▶ _RECORDS SHOWN_:
# # #

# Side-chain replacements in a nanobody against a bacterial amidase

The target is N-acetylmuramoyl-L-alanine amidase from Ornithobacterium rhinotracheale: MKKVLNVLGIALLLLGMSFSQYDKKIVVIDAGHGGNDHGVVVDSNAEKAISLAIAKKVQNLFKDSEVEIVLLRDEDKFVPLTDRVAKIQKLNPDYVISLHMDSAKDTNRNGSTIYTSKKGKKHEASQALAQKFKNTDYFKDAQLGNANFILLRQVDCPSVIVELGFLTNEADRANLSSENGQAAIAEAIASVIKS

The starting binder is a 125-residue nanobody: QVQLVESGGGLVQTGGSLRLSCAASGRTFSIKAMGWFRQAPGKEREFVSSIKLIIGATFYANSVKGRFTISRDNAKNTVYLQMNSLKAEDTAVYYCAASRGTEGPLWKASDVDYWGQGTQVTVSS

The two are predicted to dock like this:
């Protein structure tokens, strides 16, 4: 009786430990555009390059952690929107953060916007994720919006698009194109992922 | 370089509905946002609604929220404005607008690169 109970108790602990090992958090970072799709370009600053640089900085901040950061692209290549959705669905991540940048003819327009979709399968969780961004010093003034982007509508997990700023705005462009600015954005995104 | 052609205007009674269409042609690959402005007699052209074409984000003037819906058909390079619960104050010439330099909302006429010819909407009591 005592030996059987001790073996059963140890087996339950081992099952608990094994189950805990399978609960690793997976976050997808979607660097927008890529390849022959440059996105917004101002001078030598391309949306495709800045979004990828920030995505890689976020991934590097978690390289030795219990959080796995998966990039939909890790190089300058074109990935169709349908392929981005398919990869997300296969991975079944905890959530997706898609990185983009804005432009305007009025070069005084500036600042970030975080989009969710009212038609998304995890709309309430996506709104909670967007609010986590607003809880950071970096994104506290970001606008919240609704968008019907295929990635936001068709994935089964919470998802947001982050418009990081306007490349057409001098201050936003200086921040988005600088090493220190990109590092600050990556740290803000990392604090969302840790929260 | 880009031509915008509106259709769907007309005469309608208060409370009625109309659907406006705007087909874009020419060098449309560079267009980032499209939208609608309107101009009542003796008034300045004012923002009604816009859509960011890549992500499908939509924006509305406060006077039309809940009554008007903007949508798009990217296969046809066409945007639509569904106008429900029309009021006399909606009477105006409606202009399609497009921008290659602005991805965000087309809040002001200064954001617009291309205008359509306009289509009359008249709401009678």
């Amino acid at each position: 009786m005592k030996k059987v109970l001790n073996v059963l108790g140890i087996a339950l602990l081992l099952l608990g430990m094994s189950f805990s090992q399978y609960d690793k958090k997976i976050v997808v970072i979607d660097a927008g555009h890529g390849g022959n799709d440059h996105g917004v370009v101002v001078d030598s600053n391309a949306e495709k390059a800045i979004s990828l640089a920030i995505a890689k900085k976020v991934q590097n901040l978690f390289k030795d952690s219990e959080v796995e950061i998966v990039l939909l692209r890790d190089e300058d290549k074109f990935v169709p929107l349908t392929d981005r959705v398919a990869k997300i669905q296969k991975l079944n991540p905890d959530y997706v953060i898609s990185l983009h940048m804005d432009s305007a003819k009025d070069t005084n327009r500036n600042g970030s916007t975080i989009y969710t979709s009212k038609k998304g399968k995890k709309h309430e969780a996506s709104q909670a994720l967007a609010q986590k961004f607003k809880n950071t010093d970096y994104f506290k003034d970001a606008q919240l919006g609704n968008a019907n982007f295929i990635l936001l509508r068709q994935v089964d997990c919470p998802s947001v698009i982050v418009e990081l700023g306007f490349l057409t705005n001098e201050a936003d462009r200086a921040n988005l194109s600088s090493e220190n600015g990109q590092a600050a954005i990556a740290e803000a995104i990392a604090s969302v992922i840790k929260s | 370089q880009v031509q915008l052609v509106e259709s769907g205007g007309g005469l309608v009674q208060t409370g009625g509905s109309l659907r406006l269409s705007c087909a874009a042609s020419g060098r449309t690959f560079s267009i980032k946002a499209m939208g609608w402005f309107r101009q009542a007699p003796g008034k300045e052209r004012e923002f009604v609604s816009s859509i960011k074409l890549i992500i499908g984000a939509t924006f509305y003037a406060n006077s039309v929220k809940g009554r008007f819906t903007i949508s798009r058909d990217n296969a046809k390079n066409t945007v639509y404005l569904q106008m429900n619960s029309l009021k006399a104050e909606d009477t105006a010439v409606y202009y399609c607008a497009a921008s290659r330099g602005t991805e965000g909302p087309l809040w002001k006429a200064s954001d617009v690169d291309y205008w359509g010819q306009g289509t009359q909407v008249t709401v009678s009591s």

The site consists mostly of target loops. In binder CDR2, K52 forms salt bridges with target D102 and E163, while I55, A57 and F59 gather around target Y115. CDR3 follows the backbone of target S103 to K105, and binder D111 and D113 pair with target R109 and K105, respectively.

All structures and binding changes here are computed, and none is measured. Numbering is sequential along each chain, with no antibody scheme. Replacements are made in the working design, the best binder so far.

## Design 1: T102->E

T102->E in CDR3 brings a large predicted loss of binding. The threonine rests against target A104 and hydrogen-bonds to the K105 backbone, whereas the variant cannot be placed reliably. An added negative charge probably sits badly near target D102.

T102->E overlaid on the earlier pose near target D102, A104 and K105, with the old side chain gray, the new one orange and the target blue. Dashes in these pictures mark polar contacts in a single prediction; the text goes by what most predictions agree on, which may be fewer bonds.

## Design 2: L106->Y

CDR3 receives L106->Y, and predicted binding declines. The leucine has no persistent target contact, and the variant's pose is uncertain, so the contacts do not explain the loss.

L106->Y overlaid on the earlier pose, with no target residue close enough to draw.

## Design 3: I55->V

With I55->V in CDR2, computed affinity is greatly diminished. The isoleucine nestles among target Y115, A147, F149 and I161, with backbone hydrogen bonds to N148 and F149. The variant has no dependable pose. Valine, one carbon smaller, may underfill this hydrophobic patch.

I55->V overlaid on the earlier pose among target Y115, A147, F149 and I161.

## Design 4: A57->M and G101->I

# # #

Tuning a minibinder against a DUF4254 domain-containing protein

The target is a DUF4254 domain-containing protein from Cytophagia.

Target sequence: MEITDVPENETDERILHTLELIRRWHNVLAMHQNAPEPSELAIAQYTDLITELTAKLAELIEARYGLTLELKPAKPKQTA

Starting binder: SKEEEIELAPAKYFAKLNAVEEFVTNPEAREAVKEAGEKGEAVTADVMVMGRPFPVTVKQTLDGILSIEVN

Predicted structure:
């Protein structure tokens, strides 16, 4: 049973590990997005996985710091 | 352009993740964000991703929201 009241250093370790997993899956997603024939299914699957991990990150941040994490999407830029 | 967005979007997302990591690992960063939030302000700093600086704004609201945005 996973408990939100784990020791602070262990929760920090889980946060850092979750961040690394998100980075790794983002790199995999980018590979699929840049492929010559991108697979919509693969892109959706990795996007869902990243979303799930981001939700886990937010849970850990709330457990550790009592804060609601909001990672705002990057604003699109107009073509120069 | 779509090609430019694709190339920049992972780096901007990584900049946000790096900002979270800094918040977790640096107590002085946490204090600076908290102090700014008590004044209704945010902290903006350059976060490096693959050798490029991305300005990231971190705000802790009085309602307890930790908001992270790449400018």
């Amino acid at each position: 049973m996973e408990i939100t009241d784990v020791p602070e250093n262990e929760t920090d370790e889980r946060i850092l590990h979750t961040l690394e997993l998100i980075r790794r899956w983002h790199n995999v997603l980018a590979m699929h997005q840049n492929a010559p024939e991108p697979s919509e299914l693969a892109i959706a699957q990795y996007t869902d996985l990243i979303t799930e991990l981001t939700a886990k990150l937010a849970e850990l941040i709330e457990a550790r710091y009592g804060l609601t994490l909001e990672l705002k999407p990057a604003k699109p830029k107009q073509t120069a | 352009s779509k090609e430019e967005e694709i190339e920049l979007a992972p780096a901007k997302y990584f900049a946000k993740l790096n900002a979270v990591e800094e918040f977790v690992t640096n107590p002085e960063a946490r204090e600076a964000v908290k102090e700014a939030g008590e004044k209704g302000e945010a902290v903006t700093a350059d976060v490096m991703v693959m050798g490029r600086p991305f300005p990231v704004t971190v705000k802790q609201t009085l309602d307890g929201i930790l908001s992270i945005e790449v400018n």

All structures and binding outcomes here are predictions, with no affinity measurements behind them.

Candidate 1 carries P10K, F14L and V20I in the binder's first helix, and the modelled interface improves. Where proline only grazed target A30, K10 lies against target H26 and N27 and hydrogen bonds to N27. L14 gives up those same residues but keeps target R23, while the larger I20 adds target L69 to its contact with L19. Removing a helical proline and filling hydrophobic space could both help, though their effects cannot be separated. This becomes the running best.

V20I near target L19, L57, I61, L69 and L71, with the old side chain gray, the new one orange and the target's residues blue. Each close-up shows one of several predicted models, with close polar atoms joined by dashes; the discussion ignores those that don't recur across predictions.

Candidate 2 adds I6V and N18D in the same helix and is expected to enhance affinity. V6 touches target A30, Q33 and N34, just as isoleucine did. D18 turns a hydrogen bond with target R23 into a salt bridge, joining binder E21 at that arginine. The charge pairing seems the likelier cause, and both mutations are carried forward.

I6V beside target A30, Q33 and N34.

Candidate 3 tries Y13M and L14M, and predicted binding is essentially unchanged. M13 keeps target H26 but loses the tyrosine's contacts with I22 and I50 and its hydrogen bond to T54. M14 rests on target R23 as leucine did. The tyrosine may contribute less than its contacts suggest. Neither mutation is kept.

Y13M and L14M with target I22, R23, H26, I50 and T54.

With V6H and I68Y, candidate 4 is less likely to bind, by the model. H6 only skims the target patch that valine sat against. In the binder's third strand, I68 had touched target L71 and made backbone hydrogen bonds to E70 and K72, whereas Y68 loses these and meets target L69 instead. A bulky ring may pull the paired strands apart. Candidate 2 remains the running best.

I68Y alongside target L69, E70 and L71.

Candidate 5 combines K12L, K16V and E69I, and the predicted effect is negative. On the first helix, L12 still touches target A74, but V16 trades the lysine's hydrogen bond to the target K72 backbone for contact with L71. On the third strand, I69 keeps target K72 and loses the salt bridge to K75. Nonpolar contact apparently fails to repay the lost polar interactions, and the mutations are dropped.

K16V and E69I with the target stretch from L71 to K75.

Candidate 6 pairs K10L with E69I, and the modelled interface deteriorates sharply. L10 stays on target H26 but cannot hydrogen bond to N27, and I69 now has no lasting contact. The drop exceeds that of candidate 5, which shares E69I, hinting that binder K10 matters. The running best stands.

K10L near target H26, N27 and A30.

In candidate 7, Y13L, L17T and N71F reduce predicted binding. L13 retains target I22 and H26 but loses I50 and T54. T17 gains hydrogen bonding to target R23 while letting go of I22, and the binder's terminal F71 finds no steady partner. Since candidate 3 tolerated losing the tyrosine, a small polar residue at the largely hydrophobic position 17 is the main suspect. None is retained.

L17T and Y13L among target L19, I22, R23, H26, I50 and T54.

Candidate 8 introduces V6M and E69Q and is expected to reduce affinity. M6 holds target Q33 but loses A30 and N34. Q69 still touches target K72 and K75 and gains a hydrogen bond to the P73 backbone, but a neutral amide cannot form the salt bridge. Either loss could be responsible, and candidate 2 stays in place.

# # #

▶ _REQUIRED WORK_:
Start with the line above that contains "T102->E overlaid on" and stop after the line that contains "## Design 4: A57->M and G101->I". Output those lines exactly, and only those.

▶ _EXERCISE OUTPUT_:
T102->E overlaid on the earlier pose near target D102, A104 and K105, with the old side chain gray, the new one orange and the target blue. Dashes in these pictures mark polar contacts in a single prediction; the text goes by what most predictions agree on, which may be fewer bonds.

## Design 2: L106->Y

CDR3 receives L106->Y, and predicted binding declines. The leucine has no persistent target contact, and the variant's pose is uncertain, so the contacts do not explain the loss.

L106->Y overlaid on the earlier pose, with no target residue close enough to draw.

## Design 3: I55->V

With I55->V in CDR2, computed affinity is greatly diminished. The isoleucine nestles among target Y115, A147, F149 and I161, with backbone hydrogen bonds to N148 and F149. The variant has no dependable pose. Valine, one carbon smaller, may underfill this hydrophobic patch.

I55->V overlaid on the earlier pose among target Y115, A147, F149 and I161.

## Design 4: A57->M and G101->I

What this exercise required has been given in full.